Collected data –
[Start of section]

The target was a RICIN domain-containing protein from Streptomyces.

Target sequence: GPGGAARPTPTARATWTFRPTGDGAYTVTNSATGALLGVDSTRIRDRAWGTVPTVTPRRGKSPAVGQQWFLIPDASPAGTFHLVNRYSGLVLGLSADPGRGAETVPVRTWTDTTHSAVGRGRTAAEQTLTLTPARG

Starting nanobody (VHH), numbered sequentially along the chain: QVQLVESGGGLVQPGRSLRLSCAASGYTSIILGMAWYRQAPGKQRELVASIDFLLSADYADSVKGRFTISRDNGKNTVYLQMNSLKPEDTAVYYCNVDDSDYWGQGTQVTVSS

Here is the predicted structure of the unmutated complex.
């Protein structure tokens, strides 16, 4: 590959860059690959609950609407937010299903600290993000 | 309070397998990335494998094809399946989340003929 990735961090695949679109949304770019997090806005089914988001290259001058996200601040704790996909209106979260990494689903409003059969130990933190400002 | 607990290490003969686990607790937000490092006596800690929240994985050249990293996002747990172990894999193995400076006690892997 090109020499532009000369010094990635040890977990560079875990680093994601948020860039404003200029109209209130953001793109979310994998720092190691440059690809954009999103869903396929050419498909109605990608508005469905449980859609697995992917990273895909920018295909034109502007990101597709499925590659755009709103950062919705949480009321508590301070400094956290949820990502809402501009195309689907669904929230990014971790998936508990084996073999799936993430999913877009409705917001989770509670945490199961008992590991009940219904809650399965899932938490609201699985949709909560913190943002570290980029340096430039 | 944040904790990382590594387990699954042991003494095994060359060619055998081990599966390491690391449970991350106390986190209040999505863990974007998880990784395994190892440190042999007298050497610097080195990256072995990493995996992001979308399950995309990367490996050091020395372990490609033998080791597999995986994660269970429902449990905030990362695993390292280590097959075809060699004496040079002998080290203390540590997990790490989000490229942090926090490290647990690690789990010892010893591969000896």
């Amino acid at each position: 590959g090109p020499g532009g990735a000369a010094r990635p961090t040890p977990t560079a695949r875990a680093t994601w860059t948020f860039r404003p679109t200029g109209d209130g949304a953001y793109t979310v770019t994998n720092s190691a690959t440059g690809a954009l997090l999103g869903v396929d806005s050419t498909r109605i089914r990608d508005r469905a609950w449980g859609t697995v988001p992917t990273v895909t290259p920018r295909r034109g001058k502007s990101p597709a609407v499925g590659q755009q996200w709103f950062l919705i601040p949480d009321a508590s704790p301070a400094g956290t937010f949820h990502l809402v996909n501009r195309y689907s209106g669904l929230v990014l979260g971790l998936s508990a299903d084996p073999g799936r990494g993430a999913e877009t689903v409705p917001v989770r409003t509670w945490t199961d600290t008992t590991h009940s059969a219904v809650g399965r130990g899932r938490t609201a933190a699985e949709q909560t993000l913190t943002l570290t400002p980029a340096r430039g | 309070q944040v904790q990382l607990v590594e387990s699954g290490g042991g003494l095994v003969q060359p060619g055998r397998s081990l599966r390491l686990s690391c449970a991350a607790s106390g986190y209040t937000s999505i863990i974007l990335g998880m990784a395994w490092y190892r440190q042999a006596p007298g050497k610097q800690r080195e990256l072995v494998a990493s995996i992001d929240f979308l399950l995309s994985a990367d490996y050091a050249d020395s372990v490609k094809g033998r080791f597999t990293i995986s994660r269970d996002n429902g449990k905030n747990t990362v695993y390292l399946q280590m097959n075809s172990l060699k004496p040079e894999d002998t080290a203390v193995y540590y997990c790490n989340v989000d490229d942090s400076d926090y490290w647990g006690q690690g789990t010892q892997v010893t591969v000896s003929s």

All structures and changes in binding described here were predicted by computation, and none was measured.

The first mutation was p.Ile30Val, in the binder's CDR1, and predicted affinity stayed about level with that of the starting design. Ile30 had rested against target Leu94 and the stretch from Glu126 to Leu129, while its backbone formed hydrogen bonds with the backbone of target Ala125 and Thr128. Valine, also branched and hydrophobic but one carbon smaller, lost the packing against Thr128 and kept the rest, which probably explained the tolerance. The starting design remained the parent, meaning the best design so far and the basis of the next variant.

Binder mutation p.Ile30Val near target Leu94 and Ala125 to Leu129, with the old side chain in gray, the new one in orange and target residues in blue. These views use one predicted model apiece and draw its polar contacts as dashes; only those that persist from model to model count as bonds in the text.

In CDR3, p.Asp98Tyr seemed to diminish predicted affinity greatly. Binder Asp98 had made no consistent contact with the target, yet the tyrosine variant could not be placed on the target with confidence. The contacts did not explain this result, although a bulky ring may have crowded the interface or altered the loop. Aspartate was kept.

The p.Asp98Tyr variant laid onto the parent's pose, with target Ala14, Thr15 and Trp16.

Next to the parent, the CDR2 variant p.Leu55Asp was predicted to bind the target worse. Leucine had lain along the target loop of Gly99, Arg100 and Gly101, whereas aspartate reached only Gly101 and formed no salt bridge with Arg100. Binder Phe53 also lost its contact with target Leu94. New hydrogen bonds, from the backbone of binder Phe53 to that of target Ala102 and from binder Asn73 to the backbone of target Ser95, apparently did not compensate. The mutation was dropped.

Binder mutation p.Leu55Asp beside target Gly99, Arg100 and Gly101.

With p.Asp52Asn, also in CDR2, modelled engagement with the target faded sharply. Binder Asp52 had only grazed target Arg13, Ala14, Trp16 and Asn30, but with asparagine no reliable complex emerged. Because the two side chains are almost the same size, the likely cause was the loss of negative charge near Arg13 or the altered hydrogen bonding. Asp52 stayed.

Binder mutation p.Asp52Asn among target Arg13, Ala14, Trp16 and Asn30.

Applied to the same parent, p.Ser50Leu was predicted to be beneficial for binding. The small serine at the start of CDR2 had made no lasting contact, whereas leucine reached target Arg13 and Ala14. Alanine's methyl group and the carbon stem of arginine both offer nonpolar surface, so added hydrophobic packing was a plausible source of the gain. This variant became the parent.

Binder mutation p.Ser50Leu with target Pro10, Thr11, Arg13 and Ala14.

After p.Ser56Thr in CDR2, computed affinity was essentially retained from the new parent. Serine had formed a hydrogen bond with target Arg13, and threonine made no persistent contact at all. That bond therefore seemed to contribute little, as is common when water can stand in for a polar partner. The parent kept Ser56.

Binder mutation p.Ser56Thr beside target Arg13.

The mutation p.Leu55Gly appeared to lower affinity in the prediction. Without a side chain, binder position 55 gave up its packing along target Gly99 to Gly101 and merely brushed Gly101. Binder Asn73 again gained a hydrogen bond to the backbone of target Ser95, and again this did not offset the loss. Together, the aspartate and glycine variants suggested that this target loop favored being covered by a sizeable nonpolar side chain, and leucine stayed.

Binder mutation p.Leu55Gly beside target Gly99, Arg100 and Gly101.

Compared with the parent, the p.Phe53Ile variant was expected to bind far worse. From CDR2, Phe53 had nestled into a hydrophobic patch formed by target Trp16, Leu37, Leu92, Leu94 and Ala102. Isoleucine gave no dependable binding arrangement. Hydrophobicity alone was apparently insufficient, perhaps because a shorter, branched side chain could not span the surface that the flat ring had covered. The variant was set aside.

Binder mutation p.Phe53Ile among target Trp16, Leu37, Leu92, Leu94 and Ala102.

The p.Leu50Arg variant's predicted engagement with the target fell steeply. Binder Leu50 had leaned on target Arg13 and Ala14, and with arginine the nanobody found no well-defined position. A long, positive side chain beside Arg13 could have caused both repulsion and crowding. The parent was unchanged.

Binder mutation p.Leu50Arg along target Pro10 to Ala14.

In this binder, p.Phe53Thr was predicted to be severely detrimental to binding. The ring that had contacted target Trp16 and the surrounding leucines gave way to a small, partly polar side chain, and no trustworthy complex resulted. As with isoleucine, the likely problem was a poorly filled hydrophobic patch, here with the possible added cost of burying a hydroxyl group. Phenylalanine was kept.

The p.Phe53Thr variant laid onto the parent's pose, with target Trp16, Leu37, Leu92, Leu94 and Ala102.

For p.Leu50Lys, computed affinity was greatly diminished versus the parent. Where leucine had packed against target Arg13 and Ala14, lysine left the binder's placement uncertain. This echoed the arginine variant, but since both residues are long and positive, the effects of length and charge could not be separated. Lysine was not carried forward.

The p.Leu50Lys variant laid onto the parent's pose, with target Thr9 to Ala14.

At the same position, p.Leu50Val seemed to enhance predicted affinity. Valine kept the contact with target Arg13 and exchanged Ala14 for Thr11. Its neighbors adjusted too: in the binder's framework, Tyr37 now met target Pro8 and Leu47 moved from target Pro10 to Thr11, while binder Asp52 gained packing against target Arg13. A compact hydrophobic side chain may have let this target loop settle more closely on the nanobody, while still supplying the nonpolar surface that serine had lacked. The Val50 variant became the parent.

[End of section]

Task statement –
The line above containing "Binder mutation p.Leu55Asp", the line containing "The mutation p.Leu55Gly", and every line between them are to be transcribed exactly; no other line is wanted.

Solution for this task –
Binder mutation p.Leu55Asp beside target Gly99, Arg100 and Gly101.

With p.Asp52Asn, also in CDR2, modelled engagement with the target faded sharply. Binder Asp52 had only grazed target Arg13, Ala14, Trp16 and Asn30, but with asparagine no reliable complex emerged. Because the two side chains are almost the same size, the likely cause was the loss of negative charge near Arg13 or the altered hydrogen bonding. Asp52 stayed.

Binder mutation p.Asp52Asn among target Arg13, Ala14, Trp16 and Asn30.

Applied to the same parent, p.Ser50Leu was predicted to be beneficial for binding. The small serine at the start of CDR2 had made no lasting contact, whereas leucine reached target Arg13 and Ala14. Alanine's methyl group and the carbon stem of arginine both offer nonpolar surface, so added hydrophobic packing was a plausible source of the gain. This variant became the parent.

Binder mutation p.Ser50Leu with target Pro10, Thr11, Arg13 and Ala14.

After p.Ser56Thr in CDR2, computed affinity was essentially retained from the new parent. Serine had formed a hydrogen bond with target Arg13, and threonine made no persistent contact at all. That bond therefore seemed to contribute little, as is common when water can stand in for a polar partner. The parent kept Ser56.

Binder mutation p.Ser56Thr beside target Arg13.

The mutation p.Leu55Gly appeared to lower affinity in the prediction. Without a side chain, binder position 55 gave up its packing along target Gly99 to Gly101 and merely brushed Gly101. Binder Asn73 again gained a hydrogen bond to the backbone of target Ser95, and again this did not offset the loss. Together, the aspartate and glycine variants suggested that this target loop favored being covered by a sizeable nonpolar side chain, and leucine stayed.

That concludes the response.